- Records shown
=====

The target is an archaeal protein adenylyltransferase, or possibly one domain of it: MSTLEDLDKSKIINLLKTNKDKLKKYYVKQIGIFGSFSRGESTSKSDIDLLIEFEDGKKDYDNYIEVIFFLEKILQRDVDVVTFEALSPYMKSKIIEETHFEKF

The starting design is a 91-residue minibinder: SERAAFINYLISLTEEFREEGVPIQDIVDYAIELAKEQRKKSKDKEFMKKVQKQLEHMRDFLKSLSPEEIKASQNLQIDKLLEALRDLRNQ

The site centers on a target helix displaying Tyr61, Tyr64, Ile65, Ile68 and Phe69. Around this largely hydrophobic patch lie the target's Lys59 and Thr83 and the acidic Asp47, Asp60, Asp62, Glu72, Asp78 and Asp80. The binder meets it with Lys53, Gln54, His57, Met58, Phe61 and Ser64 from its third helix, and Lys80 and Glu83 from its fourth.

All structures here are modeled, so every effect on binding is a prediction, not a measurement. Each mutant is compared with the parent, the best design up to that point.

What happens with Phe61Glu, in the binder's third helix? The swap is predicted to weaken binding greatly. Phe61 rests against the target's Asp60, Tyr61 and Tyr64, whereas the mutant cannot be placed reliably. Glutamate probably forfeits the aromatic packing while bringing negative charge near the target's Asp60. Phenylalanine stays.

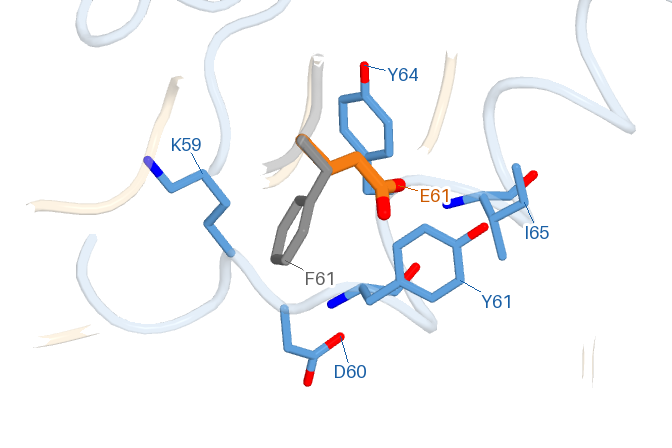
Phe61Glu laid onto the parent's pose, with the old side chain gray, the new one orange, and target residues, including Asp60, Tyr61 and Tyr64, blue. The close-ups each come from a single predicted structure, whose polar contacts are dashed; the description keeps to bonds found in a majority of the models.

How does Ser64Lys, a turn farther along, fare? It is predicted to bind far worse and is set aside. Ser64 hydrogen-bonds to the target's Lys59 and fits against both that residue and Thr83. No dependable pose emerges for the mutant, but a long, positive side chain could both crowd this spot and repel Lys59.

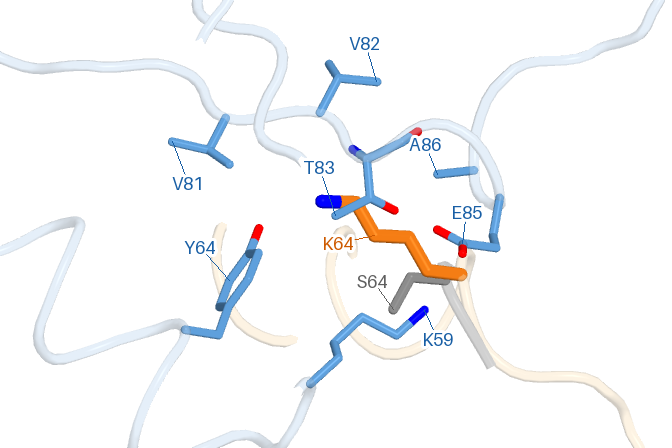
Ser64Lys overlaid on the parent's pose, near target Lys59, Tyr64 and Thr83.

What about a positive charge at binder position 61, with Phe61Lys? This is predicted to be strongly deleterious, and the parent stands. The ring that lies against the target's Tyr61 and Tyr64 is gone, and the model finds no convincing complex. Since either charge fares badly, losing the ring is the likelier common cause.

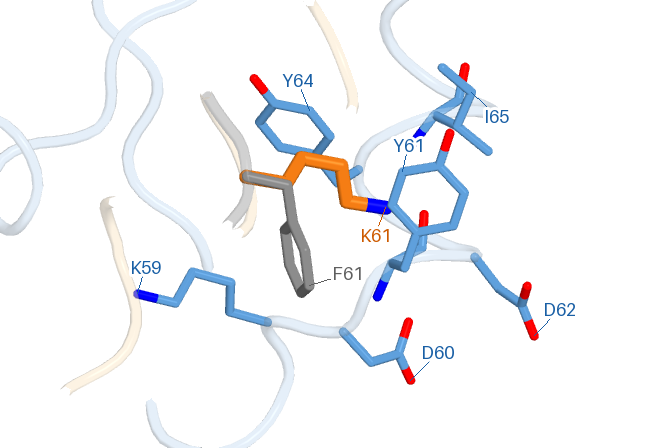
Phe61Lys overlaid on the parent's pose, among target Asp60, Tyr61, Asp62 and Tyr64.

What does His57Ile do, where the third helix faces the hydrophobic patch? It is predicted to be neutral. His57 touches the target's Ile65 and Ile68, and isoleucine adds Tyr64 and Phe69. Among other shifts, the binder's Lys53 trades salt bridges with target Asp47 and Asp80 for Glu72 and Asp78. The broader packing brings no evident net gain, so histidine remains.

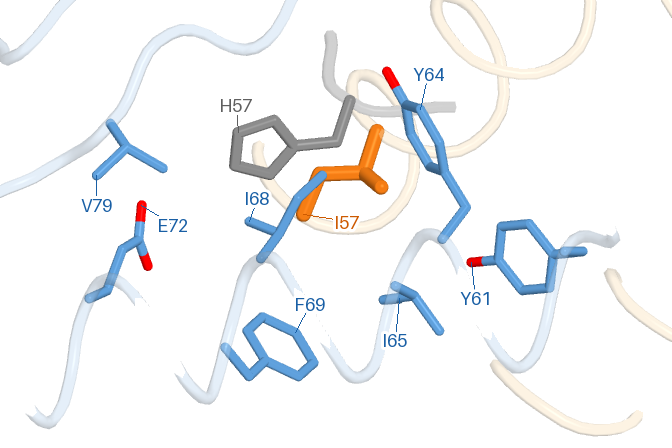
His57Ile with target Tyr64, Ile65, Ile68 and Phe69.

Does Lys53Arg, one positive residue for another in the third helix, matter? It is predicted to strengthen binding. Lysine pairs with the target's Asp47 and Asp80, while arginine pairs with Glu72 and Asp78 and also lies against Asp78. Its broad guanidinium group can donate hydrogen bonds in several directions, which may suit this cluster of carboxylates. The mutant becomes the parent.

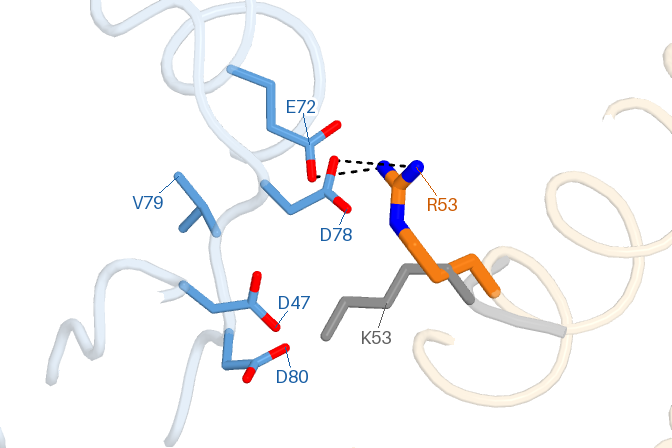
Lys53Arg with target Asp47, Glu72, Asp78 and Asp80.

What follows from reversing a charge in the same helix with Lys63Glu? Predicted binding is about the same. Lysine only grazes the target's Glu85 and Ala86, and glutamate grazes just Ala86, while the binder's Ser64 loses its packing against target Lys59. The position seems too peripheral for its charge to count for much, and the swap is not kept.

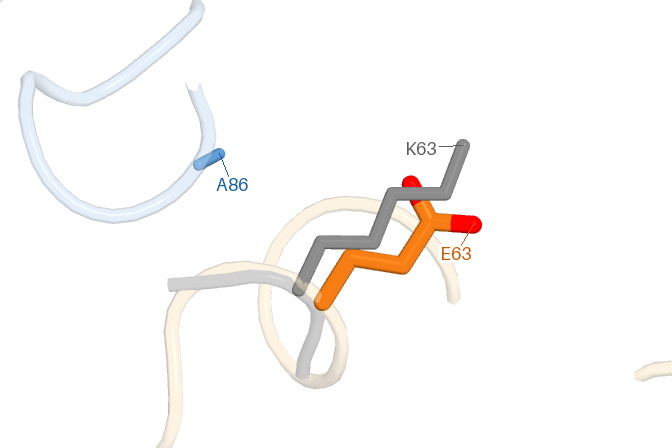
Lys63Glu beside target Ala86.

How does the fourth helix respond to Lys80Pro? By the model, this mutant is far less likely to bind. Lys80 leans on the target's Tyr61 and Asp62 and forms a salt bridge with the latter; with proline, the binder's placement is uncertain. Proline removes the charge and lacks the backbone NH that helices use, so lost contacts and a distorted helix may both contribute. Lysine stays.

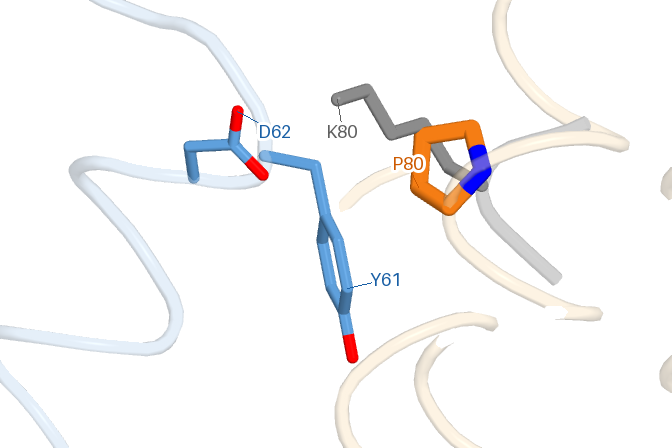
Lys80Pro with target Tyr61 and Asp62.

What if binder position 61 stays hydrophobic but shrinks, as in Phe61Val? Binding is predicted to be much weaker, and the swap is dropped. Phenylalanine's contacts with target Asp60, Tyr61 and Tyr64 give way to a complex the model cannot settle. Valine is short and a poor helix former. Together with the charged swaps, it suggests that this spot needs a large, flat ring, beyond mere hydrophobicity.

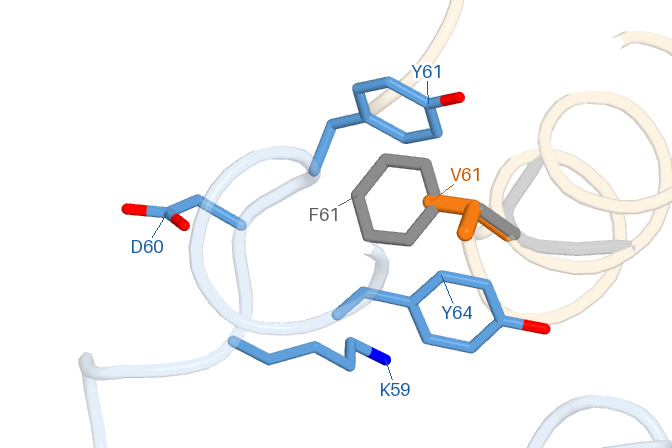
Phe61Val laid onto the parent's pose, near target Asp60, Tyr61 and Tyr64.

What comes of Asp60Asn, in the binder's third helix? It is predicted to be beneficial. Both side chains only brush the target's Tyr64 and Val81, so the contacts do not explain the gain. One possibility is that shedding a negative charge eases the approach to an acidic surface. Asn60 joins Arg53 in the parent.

=====

- To do
Check each line above for the word "overlaid" and copy every line that has it.

- Response below
Ser64Lys overlaid on the parent's pose, near target Lys59, Tyr64 and Thr83.
Phe61Lys overlaid on the parent's pose, among target Asp60, Tyr61, Asp62 and Tyr64.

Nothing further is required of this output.